__WHAT YOU WILL DO__
Repeat these records exactly, pictures excluded.

__DATASET ENTRIES__
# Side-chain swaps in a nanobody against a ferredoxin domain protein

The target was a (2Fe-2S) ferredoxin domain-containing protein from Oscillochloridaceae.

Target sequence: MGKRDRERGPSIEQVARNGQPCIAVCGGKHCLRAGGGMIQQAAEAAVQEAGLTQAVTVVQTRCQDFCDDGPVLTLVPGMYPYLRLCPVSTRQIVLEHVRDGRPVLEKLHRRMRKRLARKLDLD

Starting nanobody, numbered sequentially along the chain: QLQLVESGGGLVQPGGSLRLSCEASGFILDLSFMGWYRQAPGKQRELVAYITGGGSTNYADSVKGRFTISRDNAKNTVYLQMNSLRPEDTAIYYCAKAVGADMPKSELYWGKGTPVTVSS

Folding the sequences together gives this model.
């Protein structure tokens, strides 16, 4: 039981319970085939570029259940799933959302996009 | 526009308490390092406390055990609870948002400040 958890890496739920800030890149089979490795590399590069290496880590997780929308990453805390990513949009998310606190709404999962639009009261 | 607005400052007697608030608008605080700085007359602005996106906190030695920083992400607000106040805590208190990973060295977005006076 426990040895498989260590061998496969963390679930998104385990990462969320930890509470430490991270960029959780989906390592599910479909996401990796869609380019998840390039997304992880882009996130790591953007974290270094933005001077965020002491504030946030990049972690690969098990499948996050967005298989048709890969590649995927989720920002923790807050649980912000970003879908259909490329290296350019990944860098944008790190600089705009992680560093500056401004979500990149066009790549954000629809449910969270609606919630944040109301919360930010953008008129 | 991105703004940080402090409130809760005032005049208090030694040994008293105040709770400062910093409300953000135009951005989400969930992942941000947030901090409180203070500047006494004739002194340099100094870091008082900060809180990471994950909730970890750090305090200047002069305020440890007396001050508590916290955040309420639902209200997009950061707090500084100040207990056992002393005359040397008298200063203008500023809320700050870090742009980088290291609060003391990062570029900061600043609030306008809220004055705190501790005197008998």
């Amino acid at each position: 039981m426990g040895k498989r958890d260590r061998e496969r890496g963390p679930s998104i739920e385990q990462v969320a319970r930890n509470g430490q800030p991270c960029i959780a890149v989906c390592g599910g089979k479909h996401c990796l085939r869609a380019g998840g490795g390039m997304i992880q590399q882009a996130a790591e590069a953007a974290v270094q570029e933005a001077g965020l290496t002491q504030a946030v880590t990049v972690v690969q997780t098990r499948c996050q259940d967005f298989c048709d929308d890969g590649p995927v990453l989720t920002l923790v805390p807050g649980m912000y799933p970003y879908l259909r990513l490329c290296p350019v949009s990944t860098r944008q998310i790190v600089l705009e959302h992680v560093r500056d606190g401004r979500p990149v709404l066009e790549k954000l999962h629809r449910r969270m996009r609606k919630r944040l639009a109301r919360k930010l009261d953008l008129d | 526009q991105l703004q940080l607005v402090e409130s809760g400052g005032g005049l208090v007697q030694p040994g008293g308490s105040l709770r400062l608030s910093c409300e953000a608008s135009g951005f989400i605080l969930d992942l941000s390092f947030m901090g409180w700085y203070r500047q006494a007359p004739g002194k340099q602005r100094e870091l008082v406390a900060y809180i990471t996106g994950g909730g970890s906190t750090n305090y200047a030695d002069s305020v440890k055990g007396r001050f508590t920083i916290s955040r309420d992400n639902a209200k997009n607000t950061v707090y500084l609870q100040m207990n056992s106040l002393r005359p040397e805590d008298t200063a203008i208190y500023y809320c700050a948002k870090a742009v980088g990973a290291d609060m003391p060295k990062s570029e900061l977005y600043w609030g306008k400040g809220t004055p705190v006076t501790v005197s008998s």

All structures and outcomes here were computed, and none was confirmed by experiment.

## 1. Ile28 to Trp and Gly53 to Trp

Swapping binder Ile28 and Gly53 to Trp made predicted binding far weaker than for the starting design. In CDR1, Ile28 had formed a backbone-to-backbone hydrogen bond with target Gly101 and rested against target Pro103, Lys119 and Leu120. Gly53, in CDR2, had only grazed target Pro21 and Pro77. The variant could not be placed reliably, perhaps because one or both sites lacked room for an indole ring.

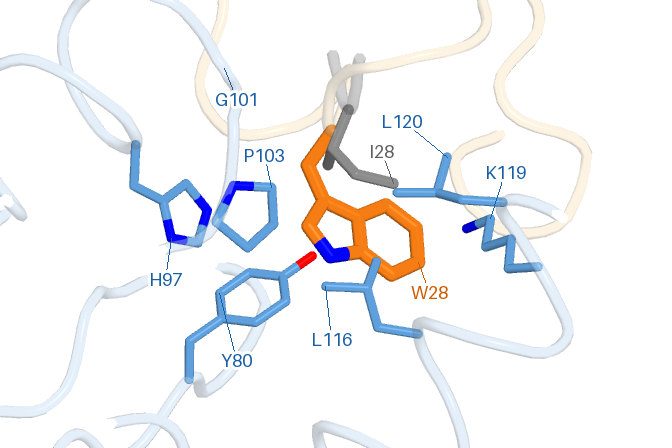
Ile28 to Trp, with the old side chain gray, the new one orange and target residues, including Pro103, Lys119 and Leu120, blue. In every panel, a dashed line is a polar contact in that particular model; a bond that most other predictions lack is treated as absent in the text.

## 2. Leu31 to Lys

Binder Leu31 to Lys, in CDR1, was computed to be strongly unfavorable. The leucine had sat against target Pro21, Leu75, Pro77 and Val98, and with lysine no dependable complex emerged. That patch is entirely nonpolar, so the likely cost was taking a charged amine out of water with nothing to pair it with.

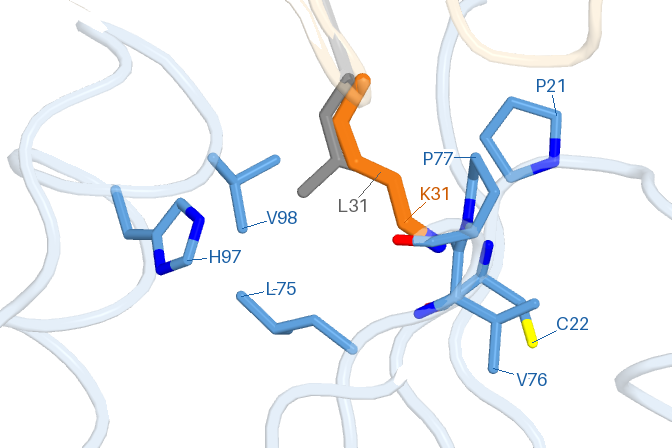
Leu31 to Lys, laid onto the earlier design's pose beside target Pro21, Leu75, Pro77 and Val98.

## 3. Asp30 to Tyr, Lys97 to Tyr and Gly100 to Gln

__EXERCISE SOLUTION__
# Side-chain swaps in a nanobody against a ferredoxin domain protein

The target was a (2Fe-2S) ferredoxin domain-containing protein from Oscillochloridaceae.

Target sequence: MGKRDRERGPSIEQVARNGQPCIAVCGGKHCLRAGGGMIQQAAEAAVQEAGLTQAVTVVQTRCQDFCDDGPVLTLVPGMYPYLRLCPVSTRQIVLEHVRDGRPVLEKLHRRMRKRLARKLDLD

Starting nanobody, numbered sequentially along the chain: QLQLVESGGGLVQPGGSLRLSCEASGFILDLSFMGWYRQAPGKQRELVAYITGGGSTNYADSVKGRFTISRDNAKNTVYLQMNSLRPEDTAIYYCAKAVGADMPKSELYWGKGTPVTVSS

Folding the sequences together gives this model.
């Protein structure tokens, strides 16, 4: 039981319970085939570029259940799933959302996009 | 526009308490390092406390055990609870948002400040 958890890496739920800030890149089979490795590399590069290496880590997780929308990453805390990513949009998310606190709404999962639009009261 | 607005400052007697608030608008605080700085007359602005996106906190030695920083992400607000106040805590208190990973060295977005006076 426990040895498989260590061998496969963390679930998104385990990462969320930890509470430490991270960029959780989906390592599910479909996401990796869609380019998840390039997304992880882009996130790591953007974290270094933005001077965020002491504030946030990049972690690969098990499948996050967005298989048709890969590649995927989720920002923790807050649980912000970003879908259909490329290296350019990944860098944008790190600089705009992680560093500056401004979500990149066009790549954000629809449910969270609606919630944040109301919360930010953008008129 | 991105703004940080402090409130809760005032005049208090030694040994008293105040709770400062910093409300953000135009951005989400969930992942941000947030901090409180203070500047006494004739002194340099100094870091008082900060809180990471994950909730970890750090305090200047002069305020440890007396001050508590916290955040309420639902209200997009950061707090500084100040207990056992002393005359040397008298200063203008500023809320700050870090742009980088290291609060003391990062570029900061600043609030306008809220004055705190501790005197008998």
């Amino acid at each position: 039981m426990g040895k498989r958890d260590r061998e496969r890496g963390p679930s998104i739920e385990q990462v969320a319970r930890n509470g430490q800030p991270c960029i959780a890149v989906c390592g599910g089979k479909h996401c990796l085939r869609a380019g998840g490795g390039m997304i992880q590399q882009a996130a790591e590069a953007a974290v270094q570029e933005a001077g965020l290496t002491q504030a946030v880590t990049v972690v690969q997780t098990r499948c996050q259940d967005f298989c048709d929308d890969g590649p995927v990453l989720t920002l923790v805390p807050g649980m912000y799933p970003y879908l259909r990513l490329c290296p350019v949009s990944t860098r944008q998310i790190v600089l705009e959302h992680v560093r500056d606190g401004r979500p990149v709404l066009e790549k954000l999962h629809r449910r969270m996009r609606k919630r944040l639009a109301r919360k930010l009261d953008l008129d | 526009q991105l703004q940080l607005v402090e409130s809760g400052g005032g005049l208090v007697q030694p040994g008293g308490s105040l709770r400062l608030s910093c409300e953000a608008s135009g951005f989400i605080l969930d992942l941000s390092f947030m901090g409180w700085y203070r500047q006494a007359p004739g002194k340099q602005r100094e870091l008082v406390a900060y809180i990471t996106g994950g909730g970890s906190t750090n305090y200047a030695d002069s305020v440890k055990g007396r001050f508590t920083i916290s955040r309420d992400n639902a209200k997009n607000t950061v707090y500084l609870q100040m207990n056992s106040l002393r005359p040397e805590d008298t200063a203008i208190y500023y809320c700050a948002k870090a742009v980088g990973a290291d609060m003391p060295k990062s570029e900061l977005y600043w609030g306008k400040g809220t004055p705190v006076t501790v005197s008998s």

All structures and outcomes here were computed, and none was confirmed by experiment.

## 1. Ile28 to Trp and Gly53 to Trp

Swapping binder Ile28 and Gly53 to Trp made predicted binding far weaker than for the starting design. In CDR1, Ile28 had formed a backbone-to-backbone hydrogen bond with target Gly101 and rested against target Pro103, Lys119 and Leu120. Gly53, in CDR2, had only grazed target Pro21 and Pro77. The variant could not be placed reliably, perhaps because one or both sites lacked room for an indole ring.

Ile28 to Trp, with the old side chain gray, the new one orange and target residues, including Pro103, Lys119 and Leu120, blue. In every panel, a dashed line is a polar contact in that particular model; a bond that most other predictions lack is treated as absent in the text.

## 2. Leu31 to Lys

Binder Leu31 to Lys, in CDR1, was computed to be strongly unfavorable. The leucine had sat against target Pro21, Leu75, Pro77 and Val98, and with lysine no dependable complex emerged. That patch is entirely nonpolar, so the likely cost was taking a charged amine out of water with nothing to pair it with.

Leu31 to Lys, laid onto the earlier design's pose beside target Pro21, Leu75, Pro77 and Val98.

## 3. Asp30 to Tyr, Lys97 to Tyr and Gly100 to Gln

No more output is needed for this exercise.